[Dataset items]
◆ ◆ ◆ ◆
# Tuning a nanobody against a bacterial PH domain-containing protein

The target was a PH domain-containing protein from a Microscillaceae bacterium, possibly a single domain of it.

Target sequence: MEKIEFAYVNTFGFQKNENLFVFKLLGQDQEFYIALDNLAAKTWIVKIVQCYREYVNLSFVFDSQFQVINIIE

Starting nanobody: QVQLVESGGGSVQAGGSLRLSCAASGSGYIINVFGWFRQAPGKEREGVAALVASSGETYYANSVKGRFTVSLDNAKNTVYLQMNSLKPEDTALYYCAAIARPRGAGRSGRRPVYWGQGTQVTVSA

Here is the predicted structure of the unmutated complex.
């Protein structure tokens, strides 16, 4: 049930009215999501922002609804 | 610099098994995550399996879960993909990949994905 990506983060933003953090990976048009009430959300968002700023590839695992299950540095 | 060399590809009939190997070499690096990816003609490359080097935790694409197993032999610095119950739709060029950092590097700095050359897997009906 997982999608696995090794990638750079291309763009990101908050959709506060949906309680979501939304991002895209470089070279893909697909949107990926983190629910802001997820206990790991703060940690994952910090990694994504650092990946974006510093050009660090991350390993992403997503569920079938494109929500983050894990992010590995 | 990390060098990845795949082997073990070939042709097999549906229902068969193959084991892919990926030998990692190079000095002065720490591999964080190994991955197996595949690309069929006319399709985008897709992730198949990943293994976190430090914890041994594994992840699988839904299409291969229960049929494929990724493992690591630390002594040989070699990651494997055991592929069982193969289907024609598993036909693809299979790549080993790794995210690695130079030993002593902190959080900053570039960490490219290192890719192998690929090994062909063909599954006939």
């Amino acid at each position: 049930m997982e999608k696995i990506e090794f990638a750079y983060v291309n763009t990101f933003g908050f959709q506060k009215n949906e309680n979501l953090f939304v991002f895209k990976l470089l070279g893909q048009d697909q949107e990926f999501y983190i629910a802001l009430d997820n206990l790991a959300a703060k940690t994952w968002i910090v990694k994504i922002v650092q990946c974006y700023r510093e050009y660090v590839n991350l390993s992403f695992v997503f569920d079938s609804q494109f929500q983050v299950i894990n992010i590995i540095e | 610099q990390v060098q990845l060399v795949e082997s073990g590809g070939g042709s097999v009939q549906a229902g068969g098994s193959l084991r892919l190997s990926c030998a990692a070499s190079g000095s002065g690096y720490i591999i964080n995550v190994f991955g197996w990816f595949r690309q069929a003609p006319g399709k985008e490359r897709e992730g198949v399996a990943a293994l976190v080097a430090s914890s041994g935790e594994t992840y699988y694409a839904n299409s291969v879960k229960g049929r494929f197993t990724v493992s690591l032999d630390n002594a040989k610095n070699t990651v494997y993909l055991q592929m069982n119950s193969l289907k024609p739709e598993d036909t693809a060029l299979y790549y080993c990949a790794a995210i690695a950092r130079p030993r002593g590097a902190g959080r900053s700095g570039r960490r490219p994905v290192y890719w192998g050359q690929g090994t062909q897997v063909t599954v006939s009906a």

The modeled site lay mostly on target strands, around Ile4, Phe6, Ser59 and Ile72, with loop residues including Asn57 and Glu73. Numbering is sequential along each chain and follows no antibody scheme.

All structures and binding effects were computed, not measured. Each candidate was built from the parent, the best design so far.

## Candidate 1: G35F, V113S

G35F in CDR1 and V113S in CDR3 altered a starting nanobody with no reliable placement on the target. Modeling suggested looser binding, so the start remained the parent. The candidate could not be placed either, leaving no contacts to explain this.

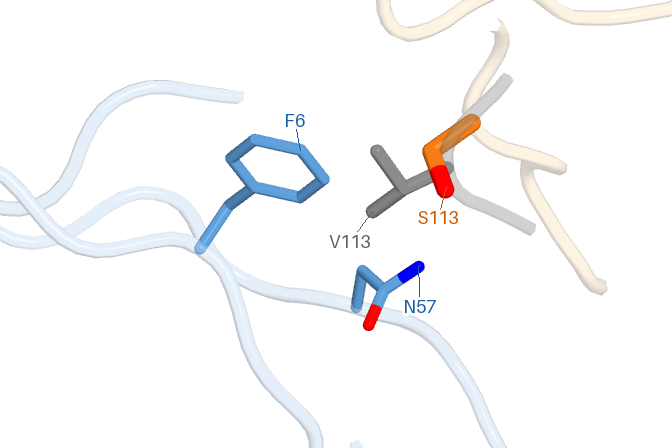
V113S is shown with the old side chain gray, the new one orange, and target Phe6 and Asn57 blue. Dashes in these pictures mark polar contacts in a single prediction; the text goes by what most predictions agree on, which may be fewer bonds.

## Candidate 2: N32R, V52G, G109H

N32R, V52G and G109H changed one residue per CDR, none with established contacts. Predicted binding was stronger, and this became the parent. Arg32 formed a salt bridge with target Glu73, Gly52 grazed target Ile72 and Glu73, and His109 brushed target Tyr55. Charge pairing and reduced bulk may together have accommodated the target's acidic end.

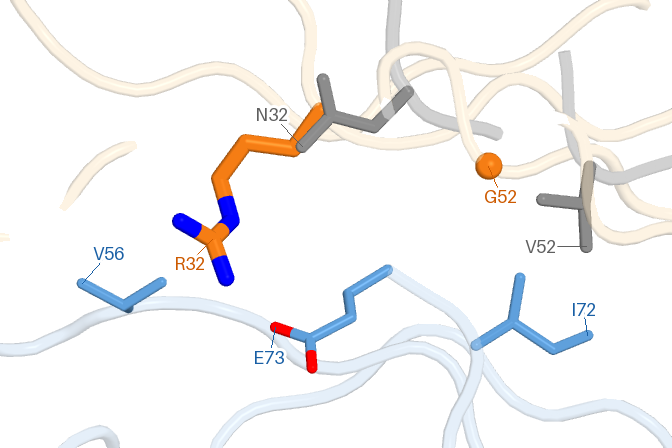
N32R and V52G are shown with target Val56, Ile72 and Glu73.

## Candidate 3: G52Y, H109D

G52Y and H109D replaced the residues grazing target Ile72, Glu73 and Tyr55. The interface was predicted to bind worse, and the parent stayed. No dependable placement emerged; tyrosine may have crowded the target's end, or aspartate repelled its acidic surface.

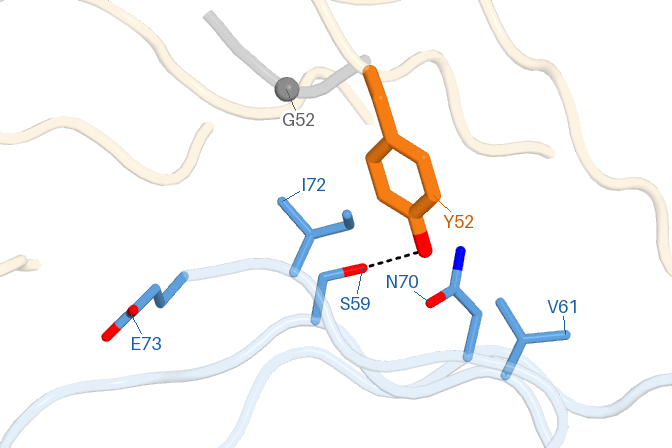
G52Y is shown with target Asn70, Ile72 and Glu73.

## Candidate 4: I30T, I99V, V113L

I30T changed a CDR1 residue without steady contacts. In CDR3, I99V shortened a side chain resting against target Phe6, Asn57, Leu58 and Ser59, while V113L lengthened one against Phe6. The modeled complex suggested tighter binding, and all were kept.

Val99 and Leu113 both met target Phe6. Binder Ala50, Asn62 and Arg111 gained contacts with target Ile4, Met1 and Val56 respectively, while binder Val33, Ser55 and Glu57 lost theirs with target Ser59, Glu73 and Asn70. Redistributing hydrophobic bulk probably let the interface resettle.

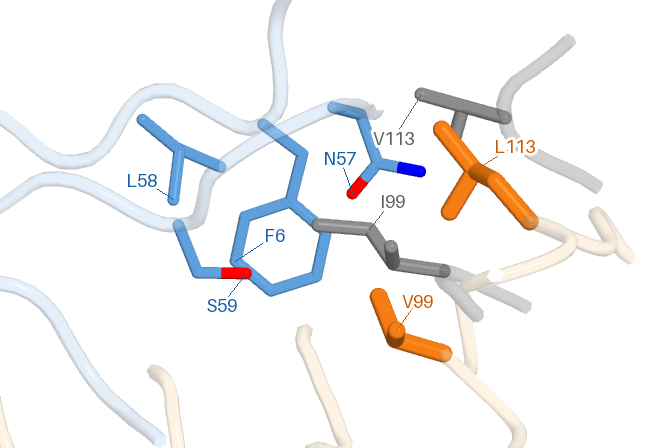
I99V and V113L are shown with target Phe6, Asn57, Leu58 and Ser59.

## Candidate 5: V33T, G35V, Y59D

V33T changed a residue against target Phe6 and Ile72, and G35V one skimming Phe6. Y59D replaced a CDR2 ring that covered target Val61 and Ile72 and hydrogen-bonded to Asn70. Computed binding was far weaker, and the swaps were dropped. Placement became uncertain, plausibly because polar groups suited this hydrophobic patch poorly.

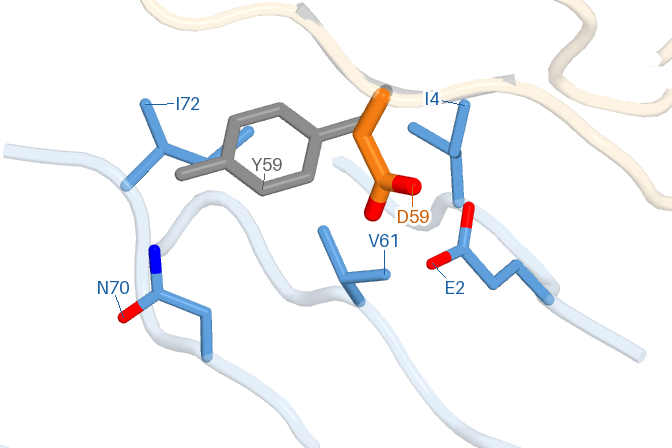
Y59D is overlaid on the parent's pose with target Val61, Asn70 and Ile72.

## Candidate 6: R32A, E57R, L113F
◆ ◆ ◆ ◆
** EXERCISE DETAILS **
Count how many lines in the data above include the string "interface", and write only that number.

** YOUR RESPONSE **
2